拉托貝站在山梁之上,看著遠處燈火通明的老營,心中怒火一陣陣地泛起。他所站的地方,正是上一次高遠窺探胡圖老營的所在,那一次,高遠被胡圖遊騎狂追不舍,如果不是遇上給高遠去送奶牛的賀蘭雄,高遠現在隻怕已經是一堆枯骨了。


    “族長!”納福的語氣之中帶著哭音,站在他們這裏,能清楚地看到,在老營的外麵,一排排的東胡人被繩子串在一起,密密麻麻地跪在外麵,大他們的周圍,影影綽綽地挺立著不少持槍拿刀的敵人。似乎是怕回來的胡圖騎兵看不清楚,在這些俘虜的身前,一堆堆的篝火燒得通亮。

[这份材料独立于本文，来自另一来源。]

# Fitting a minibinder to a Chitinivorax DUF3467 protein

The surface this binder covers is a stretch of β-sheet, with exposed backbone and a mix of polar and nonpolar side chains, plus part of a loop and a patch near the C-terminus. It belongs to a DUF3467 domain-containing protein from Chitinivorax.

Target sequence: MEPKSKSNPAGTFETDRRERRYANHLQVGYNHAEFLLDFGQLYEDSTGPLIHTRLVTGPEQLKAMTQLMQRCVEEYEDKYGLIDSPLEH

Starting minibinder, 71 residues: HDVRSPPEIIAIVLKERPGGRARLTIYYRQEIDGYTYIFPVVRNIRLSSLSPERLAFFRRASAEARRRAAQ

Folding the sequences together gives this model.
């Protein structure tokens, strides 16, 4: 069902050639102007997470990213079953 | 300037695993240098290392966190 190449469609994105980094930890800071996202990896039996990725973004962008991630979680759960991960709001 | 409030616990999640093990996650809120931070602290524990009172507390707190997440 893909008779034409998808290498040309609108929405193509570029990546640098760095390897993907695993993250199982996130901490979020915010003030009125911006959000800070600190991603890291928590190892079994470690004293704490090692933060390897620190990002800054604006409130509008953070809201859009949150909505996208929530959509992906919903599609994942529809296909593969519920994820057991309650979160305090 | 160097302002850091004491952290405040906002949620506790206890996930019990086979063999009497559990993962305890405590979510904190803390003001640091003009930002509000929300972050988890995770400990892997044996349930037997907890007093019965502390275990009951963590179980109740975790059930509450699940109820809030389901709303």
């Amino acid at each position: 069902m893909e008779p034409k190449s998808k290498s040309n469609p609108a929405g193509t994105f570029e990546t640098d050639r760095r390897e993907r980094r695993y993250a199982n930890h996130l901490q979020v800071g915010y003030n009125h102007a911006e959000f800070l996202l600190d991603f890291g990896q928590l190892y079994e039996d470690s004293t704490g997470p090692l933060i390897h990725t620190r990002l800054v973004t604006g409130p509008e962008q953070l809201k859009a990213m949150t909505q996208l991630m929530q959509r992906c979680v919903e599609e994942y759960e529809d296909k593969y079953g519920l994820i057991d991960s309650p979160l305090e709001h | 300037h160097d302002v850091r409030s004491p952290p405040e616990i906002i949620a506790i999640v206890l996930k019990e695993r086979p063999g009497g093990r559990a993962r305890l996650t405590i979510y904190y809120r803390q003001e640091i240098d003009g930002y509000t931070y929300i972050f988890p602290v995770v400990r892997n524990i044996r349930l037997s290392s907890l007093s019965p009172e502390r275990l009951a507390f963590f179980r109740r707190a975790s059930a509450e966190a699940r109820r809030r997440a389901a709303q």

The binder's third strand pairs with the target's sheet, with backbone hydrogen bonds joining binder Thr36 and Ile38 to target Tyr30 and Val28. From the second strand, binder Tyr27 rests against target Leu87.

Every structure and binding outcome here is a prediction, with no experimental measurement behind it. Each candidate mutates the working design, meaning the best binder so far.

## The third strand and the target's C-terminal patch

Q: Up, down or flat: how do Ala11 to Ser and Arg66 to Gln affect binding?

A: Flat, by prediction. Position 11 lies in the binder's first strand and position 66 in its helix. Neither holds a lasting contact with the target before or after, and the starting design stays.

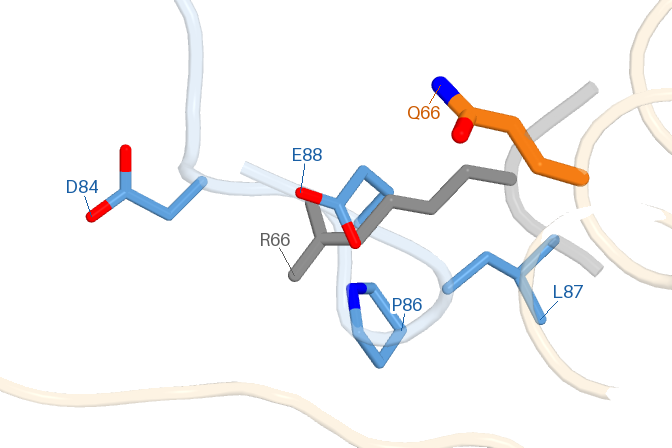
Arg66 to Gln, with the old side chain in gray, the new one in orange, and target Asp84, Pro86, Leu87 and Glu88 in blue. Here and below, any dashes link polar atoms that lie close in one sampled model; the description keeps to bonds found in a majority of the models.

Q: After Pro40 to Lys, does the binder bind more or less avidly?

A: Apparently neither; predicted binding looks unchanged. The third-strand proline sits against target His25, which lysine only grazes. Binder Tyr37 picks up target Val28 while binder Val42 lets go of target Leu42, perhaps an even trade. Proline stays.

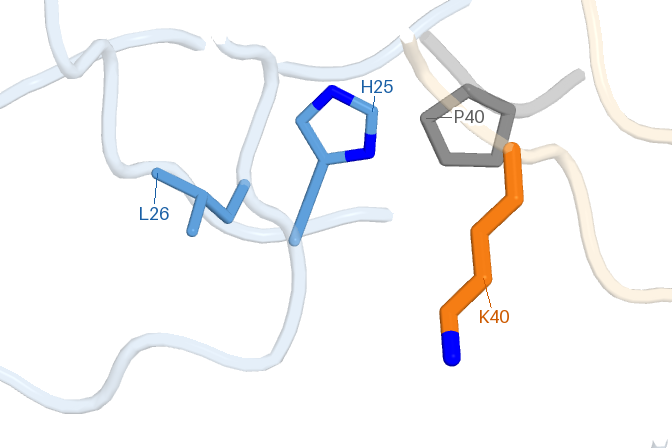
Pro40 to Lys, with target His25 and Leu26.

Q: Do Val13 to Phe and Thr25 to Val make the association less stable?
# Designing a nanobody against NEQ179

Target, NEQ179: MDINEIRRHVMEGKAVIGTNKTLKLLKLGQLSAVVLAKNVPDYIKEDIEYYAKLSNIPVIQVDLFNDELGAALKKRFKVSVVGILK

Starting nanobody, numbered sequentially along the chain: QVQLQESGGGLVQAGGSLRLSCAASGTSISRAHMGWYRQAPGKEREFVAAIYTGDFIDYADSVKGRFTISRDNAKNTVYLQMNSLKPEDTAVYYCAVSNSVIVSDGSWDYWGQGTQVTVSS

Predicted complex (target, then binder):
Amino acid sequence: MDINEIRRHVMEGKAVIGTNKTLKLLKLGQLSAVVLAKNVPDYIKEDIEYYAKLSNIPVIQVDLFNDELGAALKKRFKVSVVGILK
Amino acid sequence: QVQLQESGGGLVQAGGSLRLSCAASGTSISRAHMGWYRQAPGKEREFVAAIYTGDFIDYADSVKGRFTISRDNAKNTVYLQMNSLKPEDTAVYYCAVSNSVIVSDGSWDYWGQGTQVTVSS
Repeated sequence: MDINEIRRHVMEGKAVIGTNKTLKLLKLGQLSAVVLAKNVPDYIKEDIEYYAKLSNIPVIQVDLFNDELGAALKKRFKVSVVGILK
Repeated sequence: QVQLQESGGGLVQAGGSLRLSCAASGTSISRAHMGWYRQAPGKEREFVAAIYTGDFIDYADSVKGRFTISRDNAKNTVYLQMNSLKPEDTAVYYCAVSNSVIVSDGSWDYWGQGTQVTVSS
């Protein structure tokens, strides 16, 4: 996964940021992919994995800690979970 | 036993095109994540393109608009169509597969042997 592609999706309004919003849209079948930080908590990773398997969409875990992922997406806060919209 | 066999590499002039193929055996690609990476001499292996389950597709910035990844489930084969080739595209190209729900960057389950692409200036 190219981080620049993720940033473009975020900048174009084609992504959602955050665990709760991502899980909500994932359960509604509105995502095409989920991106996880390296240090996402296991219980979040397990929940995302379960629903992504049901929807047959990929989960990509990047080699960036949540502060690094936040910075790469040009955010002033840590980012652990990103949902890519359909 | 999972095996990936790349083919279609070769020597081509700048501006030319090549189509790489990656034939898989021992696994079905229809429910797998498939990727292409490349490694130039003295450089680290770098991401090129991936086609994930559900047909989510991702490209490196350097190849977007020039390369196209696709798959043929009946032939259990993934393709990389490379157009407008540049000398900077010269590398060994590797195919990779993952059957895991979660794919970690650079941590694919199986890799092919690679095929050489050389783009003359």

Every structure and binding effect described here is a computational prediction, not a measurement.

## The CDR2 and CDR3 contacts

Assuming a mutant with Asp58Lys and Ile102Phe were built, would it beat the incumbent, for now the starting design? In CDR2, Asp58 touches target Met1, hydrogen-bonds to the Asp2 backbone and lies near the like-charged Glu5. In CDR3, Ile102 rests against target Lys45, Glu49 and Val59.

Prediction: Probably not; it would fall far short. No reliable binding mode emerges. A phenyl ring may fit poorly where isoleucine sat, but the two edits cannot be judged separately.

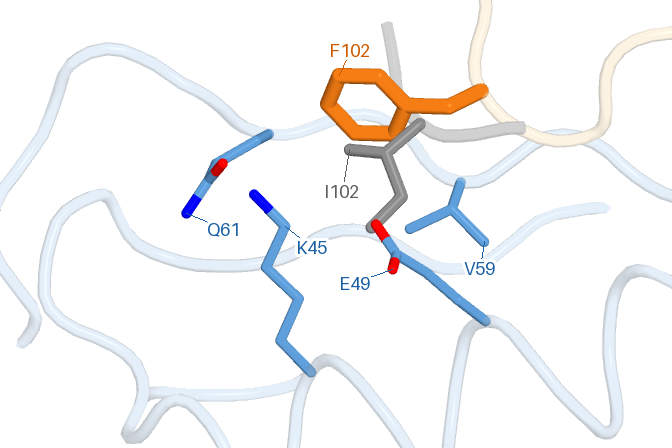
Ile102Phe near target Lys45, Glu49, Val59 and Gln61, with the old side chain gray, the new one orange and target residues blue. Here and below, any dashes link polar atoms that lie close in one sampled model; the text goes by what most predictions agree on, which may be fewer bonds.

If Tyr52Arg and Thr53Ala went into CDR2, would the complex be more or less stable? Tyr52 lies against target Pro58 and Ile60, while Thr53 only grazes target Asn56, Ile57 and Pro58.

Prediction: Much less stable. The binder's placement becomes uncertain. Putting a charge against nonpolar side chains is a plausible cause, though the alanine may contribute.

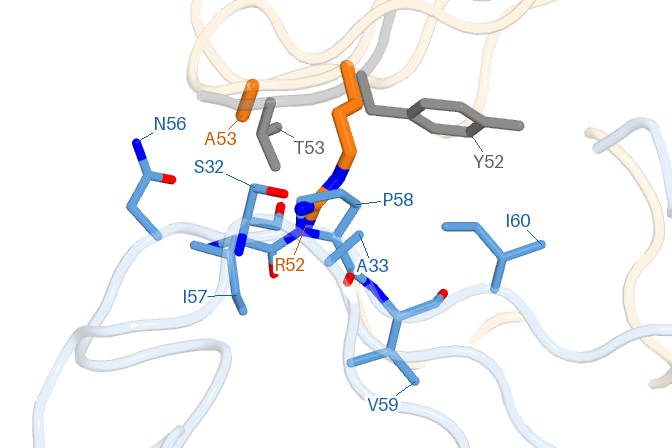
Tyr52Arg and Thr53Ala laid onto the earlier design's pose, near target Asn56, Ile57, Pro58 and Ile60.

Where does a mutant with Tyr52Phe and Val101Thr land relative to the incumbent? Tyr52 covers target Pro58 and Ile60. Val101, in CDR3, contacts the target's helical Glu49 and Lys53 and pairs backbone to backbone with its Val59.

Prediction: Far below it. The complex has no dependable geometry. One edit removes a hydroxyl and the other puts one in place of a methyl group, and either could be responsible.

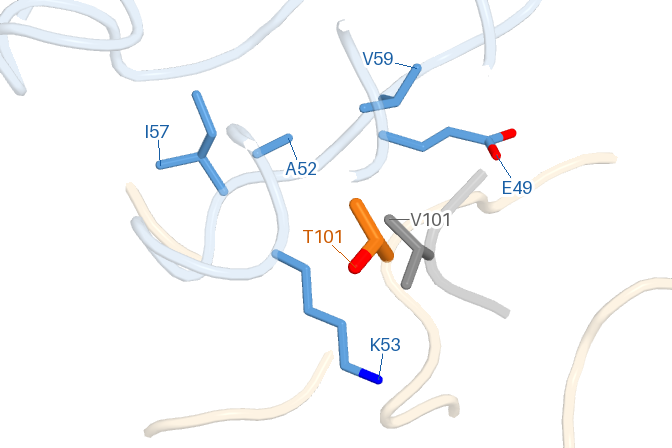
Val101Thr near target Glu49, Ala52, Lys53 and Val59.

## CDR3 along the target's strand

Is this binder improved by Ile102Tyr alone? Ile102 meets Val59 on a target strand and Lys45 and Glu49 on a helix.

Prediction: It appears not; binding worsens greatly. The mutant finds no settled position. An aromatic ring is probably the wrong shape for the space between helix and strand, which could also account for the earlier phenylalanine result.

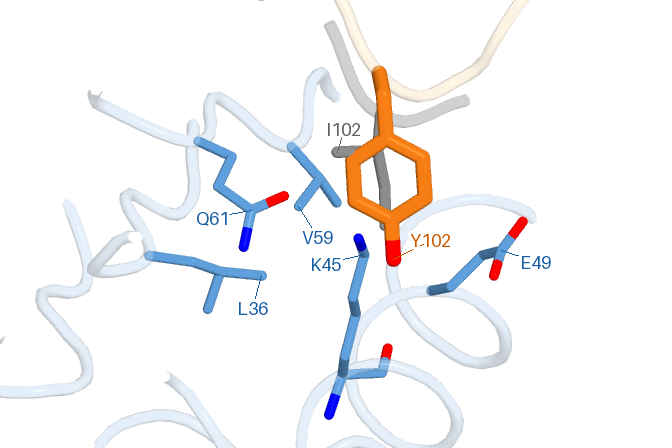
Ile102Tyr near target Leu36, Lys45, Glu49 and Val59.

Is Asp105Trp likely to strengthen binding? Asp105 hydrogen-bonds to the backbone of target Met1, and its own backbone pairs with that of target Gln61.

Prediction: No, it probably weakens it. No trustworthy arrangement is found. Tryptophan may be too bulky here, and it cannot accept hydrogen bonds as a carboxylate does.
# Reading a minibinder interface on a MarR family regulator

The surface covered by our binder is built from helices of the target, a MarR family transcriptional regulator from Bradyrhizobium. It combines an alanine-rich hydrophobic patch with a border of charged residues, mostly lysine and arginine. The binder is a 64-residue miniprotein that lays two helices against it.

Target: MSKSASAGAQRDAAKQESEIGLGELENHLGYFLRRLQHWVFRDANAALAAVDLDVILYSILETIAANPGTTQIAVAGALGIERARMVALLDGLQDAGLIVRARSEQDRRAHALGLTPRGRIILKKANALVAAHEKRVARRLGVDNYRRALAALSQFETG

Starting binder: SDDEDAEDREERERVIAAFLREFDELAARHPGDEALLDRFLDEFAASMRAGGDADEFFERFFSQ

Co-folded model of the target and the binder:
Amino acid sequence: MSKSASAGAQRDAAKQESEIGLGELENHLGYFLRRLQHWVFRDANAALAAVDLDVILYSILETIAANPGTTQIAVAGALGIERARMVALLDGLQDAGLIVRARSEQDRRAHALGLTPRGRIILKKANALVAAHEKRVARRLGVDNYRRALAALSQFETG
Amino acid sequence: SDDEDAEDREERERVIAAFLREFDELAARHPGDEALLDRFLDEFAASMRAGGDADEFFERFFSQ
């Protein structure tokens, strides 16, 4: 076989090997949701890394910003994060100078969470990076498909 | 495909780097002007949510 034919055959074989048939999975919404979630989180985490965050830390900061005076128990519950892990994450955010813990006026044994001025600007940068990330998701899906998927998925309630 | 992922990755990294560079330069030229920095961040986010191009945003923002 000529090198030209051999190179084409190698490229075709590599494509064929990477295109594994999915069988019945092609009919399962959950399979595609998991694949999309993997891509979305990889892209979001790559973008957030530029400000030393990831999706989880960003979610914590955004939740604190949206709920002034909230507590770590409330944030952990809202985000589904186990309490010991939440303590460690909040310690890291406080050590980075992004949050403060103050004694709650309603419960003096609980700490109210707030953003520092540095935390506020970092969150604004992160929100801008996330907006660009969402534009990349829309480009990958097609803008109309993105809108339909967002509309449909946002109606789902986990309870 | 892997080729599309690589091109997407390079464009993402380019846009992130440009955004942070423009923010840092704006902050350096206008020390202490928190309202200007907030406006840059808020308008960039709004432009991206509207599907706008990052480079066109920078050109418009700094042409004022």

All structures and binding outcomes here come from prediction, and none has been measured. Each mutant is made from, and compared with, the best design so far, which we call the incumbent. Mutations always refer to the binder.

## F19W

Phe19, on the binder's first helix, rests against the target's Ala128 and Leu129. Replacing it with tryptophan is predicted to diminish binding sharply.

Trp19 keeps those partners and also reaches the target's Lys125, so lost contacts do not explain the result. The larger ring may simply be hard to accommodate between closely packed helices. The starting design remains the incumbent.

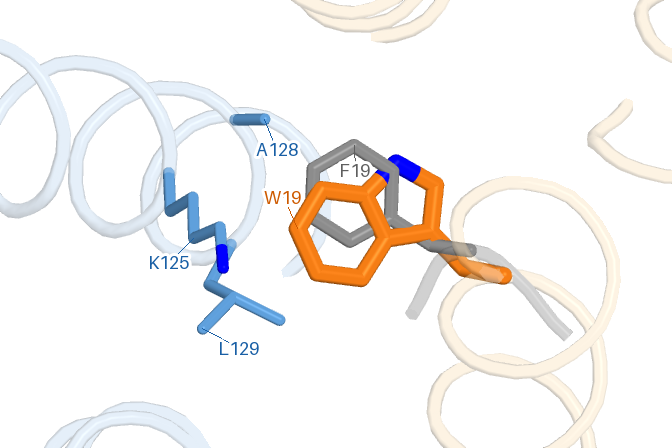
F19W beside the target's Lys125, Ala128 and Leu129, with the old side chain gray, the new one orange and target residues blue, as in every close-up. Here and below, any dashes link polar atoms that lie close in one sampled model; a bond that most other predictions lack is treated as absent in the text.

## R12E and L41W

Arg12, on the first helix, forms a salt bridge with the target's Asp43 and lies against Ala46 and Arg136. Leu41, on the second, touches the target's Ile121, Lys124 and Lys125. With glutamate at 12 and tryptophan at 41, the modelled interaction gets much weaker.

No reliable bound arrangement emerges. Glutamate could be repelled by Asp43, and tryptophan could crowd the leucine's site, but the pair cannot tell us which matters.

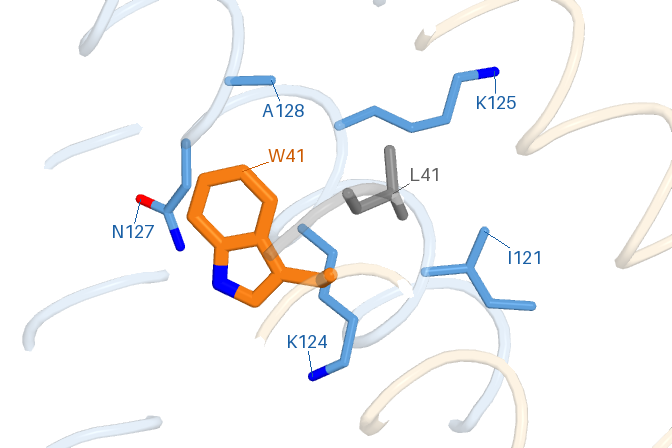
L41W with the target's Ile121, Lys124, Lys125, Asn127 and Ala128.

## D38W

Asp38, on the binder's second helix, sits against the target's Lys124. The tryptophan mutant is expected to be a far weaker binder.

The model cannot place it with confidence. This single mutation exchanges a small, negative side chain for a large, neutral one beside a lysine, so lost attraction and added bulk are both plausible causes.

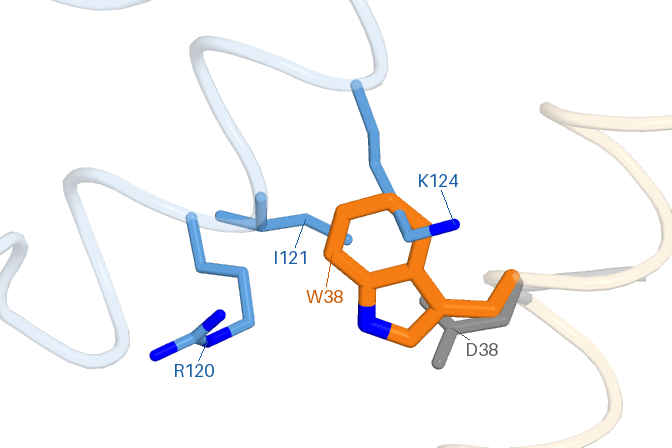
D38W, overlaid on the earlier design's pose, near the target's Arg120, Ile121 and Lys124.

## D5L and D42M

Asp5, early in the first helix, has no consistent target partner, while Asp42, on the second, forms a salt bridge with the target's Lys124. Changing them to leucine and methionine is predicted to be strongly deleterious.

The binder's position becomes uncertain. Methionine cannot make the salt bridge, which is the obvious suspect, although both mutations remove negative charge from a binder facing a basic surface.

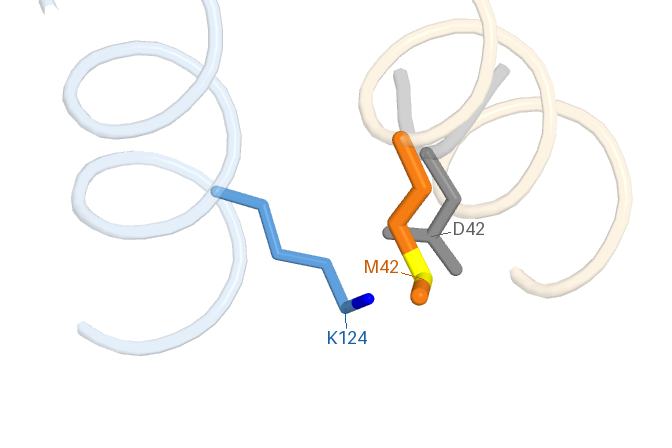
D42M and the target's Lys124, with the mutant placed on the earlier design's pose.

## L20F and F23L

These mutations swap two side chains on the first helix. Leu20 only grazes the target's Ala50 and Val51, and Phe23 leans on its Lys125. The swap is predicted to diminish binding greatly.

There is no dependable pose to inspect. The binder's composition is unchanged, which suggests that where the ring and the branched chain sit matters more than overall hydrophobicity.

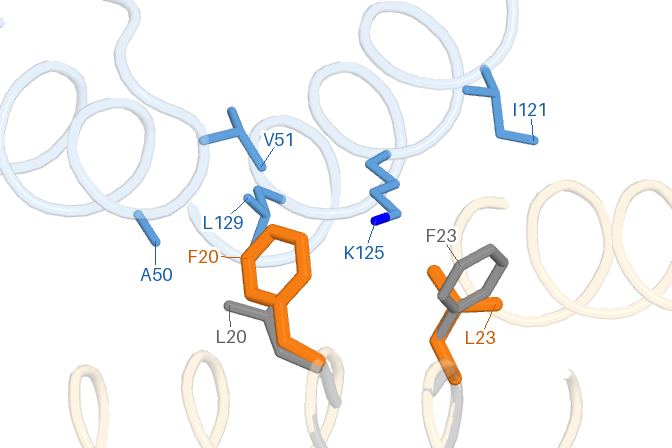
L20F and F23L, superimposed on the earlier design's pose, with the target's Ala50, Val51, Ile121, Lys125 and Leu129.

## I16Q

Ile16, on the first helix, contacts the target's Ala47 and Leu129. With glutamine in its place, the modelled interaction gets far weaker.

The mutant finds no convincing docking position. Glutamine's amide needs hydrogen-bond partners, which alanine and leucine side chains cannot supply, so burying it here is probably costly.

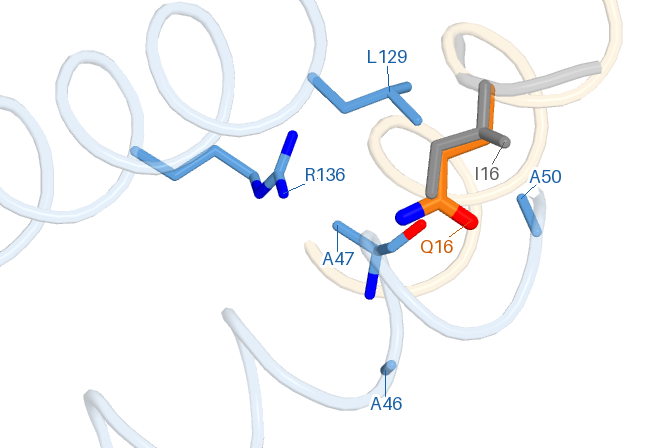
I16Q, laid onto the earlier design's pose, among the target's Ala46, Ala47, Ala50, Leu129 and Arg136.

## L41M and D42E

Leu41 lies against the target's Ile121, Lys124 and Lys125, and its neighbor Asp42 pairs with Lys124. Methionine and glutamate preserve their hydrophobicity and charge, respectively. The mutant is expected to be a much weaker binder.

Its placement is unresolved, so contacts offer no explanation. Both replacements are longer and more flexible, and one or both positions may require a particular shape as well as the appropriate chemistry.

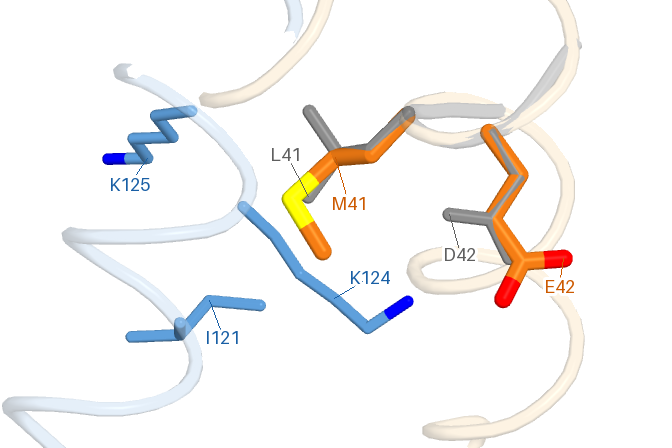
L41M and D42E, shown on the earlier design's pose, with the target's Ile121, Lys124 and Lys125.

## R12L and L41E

    不僅是納福,所有的胡圖騎兵臉色都漲得通紅,這一刻,他們似乎忘記了曾在他們的馬蹄之下,彎刀之下顫抖苦泣的扶風人。


    “殺了他們,殺光他們。”


    “將這些扶風人五馬分屍!”


    憤怒的叫囂之聲在人群之中越喊越烈。


    拉托貝也很憤怒,因為他清楚,自己的家人也必然在那些跪著的人群之中,但作為一族之長,一個久經戰火的老將,他也很清楚,對手如此做必然有用意,他們生怕自己看不清楚,居然還點上了如此多的篝火,是讓自己看得更清楚一些,讓自己的怒火更大一些嗎?不用說,在這些跪著的族人之前,敵人必然設下了陷阱,正等著自己飛蛾撲火呢。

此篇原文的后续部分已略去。